Instructions for the task:
Return the records word for word. Pictures do not belong in the copy.

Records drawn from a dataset
-=-=-=-=-
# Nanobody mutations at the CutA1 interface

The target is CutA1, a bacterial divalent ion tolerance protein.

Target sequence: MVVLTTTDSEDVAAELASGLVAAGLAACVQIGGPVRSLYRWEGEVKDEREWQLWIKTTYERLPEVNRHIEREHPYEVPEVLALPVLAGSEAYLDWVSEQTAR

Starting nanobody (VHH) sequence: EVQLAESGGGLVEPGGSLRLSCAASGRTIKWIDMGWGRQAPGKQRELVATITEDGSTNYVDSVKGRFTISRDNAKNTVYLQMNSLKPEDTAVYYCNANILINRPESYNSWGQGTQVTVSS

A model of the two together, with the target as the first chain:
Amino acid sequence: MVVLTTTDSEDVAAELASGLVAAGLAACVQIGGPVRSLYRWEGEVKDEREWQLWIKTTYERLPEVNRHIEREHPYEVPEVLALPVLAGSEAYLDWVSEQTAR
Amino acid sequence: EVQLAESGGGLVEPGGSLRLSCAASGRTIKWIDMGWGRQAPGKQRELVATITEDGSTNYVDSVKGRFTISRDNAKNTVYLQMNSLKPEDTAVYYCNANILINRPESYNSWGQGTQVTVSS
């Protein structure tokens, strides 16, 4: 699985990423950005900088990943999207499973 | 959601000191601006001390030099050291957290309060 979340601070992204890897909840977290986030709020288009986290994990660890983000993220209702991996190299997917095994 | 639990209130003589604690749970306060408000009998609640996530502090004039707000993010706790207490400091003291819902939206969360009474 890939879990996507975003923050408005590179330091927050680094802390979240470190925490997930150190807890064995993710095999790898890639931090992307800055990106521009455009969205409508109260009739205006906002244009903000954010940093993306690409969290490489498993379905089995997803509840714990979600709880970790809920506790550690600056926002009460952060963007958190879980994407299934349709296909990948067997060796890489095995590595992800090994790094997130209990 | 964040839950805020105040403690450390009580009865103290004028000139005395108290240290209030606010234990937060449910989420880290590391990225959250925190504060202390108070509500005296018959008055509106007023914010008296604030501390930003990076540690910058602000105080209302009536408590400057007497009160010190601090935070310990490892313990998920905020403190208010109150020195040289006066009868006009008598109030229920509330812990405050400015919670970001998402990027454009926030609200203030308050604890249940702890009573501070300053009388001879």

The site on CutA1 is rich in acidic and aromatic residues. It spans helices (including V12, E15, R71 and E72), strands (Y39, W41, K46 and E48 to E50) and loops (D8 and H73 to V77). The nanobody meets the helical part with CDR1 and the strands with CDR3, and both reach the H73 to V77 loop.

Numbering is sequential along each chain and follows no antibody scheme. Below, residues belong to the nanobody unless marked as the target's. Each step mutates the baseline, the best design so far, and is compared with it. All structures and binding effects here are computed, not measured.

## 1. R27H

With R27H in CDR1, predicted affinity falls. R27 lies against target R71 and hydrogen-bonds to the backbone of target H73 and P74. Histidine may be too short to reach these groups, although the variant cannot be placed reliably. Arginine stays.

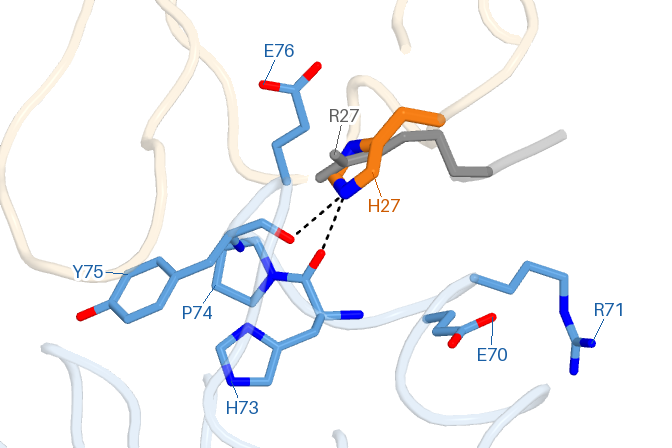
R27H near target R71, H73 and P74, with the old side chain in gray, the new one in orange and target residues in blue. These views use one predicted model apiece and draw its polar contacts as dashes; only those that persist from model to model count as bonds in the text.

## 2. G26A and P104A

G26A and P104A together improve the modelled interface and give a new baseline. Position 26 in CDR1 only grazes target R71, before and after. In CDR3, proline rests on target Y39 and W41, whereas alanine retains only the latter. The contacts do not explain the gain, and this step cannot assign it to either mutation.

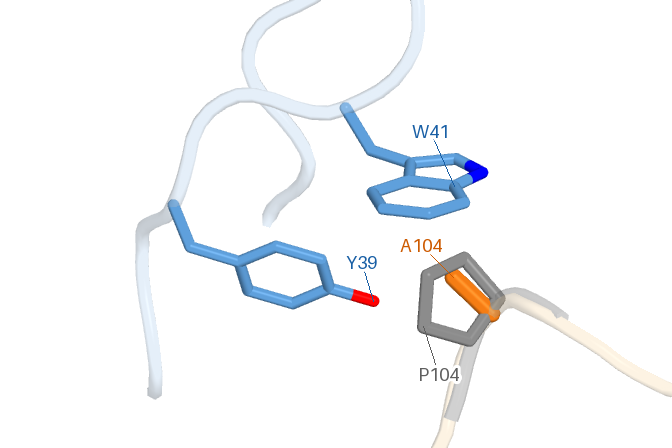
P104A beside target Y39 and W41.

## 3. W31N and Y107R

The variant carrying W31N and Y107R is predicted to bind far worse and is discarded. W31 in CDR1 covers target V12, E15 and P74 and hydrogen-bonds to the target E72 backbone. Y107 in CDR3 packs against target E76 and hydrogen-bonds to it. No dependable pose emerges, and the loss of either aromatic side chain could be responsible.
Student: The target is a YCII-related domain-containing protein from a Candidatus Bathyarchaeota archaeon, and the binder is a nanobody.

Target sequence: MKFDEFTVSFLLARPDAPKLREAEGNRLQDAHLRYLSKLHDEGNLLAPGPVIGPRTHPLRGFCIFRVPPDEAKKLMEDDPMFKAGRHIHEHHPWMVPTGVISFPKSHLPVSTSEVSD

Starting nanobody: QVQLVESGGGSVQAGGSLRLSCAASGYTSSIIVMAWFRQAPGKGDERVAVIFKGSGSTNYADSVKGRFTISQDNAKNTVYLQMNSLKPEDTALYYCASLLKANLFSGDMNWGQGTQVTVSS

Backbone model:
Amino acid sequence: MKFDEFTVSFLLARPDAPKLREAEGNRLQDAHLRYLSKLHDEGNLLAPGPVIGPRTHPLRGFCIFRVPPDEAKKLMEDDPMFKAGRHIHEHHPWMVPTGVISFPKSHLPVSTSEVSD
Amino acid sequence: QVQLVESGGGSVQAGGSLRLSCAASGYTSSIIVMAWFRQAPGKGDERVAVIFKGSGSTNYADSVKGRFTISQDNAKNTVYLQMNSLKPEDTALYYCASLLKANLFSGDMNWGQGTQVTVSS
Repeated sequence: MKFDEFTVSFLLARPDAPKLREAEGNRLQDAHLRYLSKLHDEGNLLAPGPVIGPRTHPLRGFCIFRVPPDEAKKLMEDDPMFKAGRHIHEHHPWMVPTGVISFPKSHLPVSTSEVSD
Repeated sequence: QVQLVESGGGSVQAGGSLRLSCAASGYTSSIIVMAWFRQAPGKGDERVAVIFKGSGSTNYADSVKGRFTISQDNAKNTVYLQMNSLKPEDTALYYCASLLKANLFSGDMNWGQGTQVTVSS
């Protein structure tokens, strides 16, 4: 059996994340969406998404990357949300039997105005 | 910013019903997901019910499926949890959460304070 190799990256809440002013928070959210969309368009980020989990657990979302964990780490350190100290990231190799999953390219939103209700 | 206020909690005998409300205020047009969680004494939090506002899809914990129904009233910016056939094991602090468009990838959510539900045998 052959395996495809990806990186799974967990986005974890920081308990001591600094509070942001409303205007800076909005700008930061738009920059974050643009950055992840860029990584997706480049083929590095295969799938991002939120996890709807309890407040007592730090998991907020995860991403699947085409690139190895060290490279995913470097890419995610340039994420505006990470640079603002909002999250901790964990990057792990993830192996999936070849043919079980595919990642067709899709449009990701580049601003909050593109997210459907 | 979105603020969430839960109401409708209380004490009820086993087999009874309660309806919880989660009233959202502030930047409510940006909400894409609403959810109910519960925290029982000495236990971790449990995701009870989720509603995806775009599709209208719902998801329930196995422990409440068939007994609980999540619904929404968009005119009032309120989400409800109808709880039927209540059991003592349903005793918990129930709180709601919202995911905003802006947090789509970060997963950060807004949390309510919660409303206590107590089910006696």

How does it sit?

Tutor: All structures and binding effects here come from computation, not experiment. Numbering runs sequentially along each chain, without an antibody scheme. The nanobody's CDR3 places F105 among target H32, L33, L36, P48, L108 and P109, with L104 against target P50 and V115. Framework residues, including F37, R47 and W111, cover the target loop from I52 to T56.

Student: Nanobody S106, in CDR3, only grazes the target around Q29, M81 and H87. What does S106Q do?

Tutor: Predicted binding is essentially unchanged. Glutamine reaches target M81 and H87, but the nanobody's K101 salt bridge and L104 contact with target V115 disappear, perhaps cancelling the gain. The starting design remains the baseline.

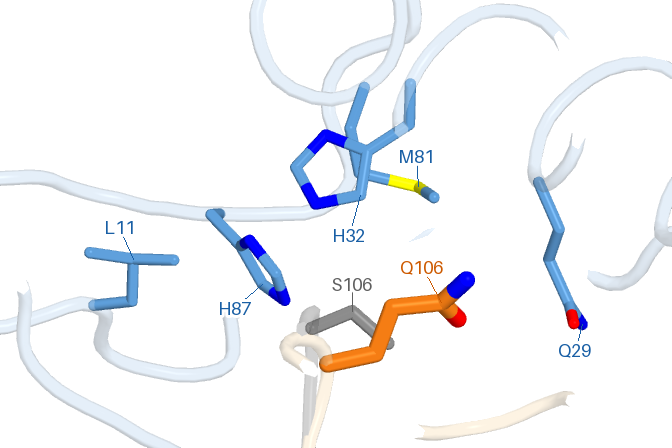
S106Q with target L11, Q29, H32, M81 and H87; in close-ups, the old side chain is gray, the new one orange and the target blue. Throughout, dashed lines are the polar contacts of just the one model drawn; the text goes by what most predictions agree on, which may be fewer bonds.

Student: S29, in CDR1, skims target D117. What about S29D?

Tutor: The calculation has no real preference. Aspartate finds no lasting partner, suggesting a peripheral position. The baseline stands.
-=-=-=-=-
Solution for this problem:
# Nanobody mutations at the CutA1 interface

The target is CutA1, a bacterial divalent ion tolerance protein.

Target sequence: MVVLTTTDSEDVAAELASGLVAAGLAACVQIGGPVRSLYRWEGEVKDEREWQLWIKTTYERLPEVNRHIEREHPYEVPEVLALPVLAGSEAYLDWVSEQTAR

Starting nanobody (VHH) sequence: EVQLAESGGGLVEPGGSLRLSCAASGRTIKWIDMGWGRQAPGKQRELVATITEDGSTNYVDSVKGRFTISRDNAKNTVYLQMNSLKPEDTAVYYCNANILINRPESYNSWGQGTQVTVSS

A model of the two together, with the target as the first chain:
Amino acid sequence: MVVLTTTDSEDVAAELASGLVAAGLAACVQIGGPVRSLYRWEGEVKDEREWQLWIKTTYERLPEVNRHIEREHPYEVPEVLALPVLAGSEAYLDWVSEQTAR
Amino acid sequence: EVQLAESGGGLVEPGGSLRLSCAASGRTIKWIDMGWGRQAPGKQRELVATITEDGSTNYVDSVKGRFTISRDNAKNTVYLQMNSLKPEDTAVYYCNANILINRPESYNSWGQGTQVTVSS
């Protein structure tokens, strides 16, 4: 699985990423950005900088990943999207499973 | 959601000191601006001390030099050291957290309060 979340601070992204890897909840977290986030709020288009986290994990660890983000993220209702991996190299997917095994 | 639990209130003589604690749970306060408000009998609640996530502090004039707000993010706790207490400091003291819902939206969360009474 890939879990996507975003923050408005590179330091927050680094802390979240470190925490997930150190807890064995993710095999790898890639931090992307800055990106521009455009969205409508109260009739205006906002244009903000954010940093993306690409969290490489498993379905089995997803509840714990979600709880970790809920506790550690600056926002009460952060963007958190879980994407299934349709296909990948067997060796890489095995590595992800090994790094997130209990 | 964040839950805020105040403690450390009580009865103290004028000139005395108290240290209030606010234990937060449910989420880290590391990225959250925190504060202390108070509500005296018959008055509106007023914010008296604030501390930003990076540690910058602000105080209302009536408590400057007497009160010190601090935070310990490892313990998920905020403190208010109150020195040289006066009868006009008598109030229920509330812990405050400015919670970001998402990027454009926030609200203030308050604890249940702890009573501070300053009388001879």

The site on CutA1 is rich in acidic and aromatic residues. It spans helices (including V12, E15, R71 and E72), strands (Y39, W41, K46 and E48 to E50) and loops (D8 and H73 to V77). The nanobody meets the helical part with CDR1 and the strands with CDR3, and both reach the H73 to V77 loop.

Numbering is sequential along each chain and follows no antibody scheme. Below, residues belong to the nanobody unless marked as the target's. Each step mutates the baseline, the best design so far, and is compared with it. All structures and binding effects here are computed, not measured.

## 1. R27H

With R27H in CDR1, predicted affinity falls. R27 lies against target R71 and hydrogen-bonds to the backbone of target H73 and P74. Histidine may be too short to reach these groups, although the variant cannot be placed reliably. Arginine stays.

R27H near target R71, H73 and P74, with the old side chain in gray, the new one in orange and target residues in blue. These views use one predicted model apiece and draw its polar contacts as dashes; only those that persist from model to model count as bonds in the text.

## 2. G26A and P104A

G26A and P104A together improve the modelled interface and give a new baseline. Position 26 in CDR1 only grazes target R71, before and after. In CDR3, proline rests on target Y39 and W41, whereas alanine retains only the latter. The contacts do not explain the gain, and this step cannot assign it to either mutation.

P104A beside target Y39 and W41.

## 3. W31N and Y107R

The variant carrying W31N and Y107R is predicted to bind far worse and is discarded. W31 in CDR1 covers target V12, E15 and P74 and hydrogen-bonds to the target E72 backbone. Y107 in CDR3 packs against target E76 and hydrogen-bonds to it. No dependable pose emerges, and the loss of either aromatic side chain could be responsible.
Student: The target is a YCII-related domain-containing protein from a Candidatus Bathyarchaeota archaeon, and the binder is a nanobody.

Target sequence: MKFDEFTVSFLLARPDAPKLREAEGNRLQDAHLRYLSKLHDEGNLLAPGPVIGPRTHPLRGFCIFRVPPDEAKKLMEDDPMFKAGRHIHEHHPWMVPTGVISFPKSHLPVSTSEVSD

Starting nanobody: QVQLVESGGGSVQAGGSLRLSCAASGYTSSIIVMAWFRQAPGKGDERVAVIFKGSGSTNYADSVKGRFTISQDNAKNTVYLQMNSLKPEDTALYYCASLLKANLFSGDMNWGQGTQVTVSS

Backbone model:
Amino acid sequence: MKFDEFTVSFLLARPDAPKLREAEGNRLQDAHLRYLSKLHDEGNLLAPGPVIGPRTHPLRGFCIFRVPPDEAKKLMEDDPMFKAGRHIHEHHPWMVPTGVISFPKSHLPVSTSEVSD
Amino acid sequence: QVQLVESGGGSVQAGGSLRLSCAASGYTSSIIVMAWFRQAPGKGDERVAVIFKGSGSTNYADSVKGRFTISQDNAKNTVYLQMNSLKPEDTALYYCASLLKANLFSGDMNWGQGTQVTVSS
Repeated sequence: MKFDEFTVSFLLARPDAPKLREAEGNRLQDAHLRYLSKLHDEGNLLAPGPVIGPRTHPLRGFCIFRVPPDEAKKLMEDDPMFKAGRHIHEHHPWMVPTGVISFPKSHLPVSTSEVSD
Repeated sequence: QVQLVESGGGSVQAGGSLRLSCAASGYTSSIIVMAWFRQAPGKGDERVAVIFKGSGSTNYADSVKGRFTISQDNAKNTVYLQMNSLKPEDTALYYCASLLKANLFSGDMNWGQGTQVTVSS
């Protein structure tokens, strides 16, 4: 059996994340969406998404990357949300039997105005 | 910013019903997901019910499926949890959460304070 190799990256809440002013928070959210969309368009980020989990657990979302964990780490350190100290990231190799999953390219939103209700 | 206020909690005998409300205020047009969680004494939090506002899809914990129904009233910016056939094991602090468009990838959510539900045998 052959395996495809990806990186799974967990986005974890920081308990001591600094509070942001409303205007800076909005700008930061738009920059974050643009950055992840860029990584997706480049083929590095295969799938991002939120996890709807309890407040007592730090998991907020995860991403699947085409690139190895060290490279995913470097890419995610340039994420505006990470640079603002909002999250901790964990990057792990993830192996999936070849043919079980595919990642067709899709449009990701580049601003909050593109997210459907 | 979105603020969430839960109401409708209380004490009820086993087999009874309660309806919880989660009233959202502030930047409510940006909400894409609403959810109910519960925290029982000495236990971790449990995701009870989720509603995806775009599709209208719902998801329930196995422990409440068939007994609980999540619904929404968009005119009032309120989400409800109808709880039927209540059991003592349903005793918990129930709180709601919202995911905003802006947090789509970060997963950060807004949390309510919660409303206590107590089910006696």

How does it sit?

Tutor: All structures and binding effects here come from computation, not experiment. Numbering runs sequentially along each chain, without an antibody scheme. The nanobody's CDR3 places F105 among target H32, L33, L36, P48, L108 and P109, with L104 against target P50 and V115. Framework residues, including F37, R47 and W111, cover the target loop from I52 to T56.

Student: Nanobody S106, in CDR3, only grazes the target around Q29, M81 and H87. What does S106Q do?

Tutor: Predicted binding is essentially unchanged. Glutamine reaches target M81 and H87, but the nanobody's K101 salt bridge and L104 contact with target V115 disappear, perhaps cancelling the gain. The starting design remains the baseline.

S106Q with target L11, Q29, H32, M81 and H87; in close-ups, the old side chain is gray, the new one orange and the target blue. Throughout, dashed lines are the polar contacts of just the one model drawn; the text goes by what most predictions agree on, which may be fewer bonds.

Student: S29, in CDR1, skims target D117. What about S29D?

Tutor: The calculation has no real preference. Aspartate finds no lasting partner, suggesting a peripheral position. The baseline stands.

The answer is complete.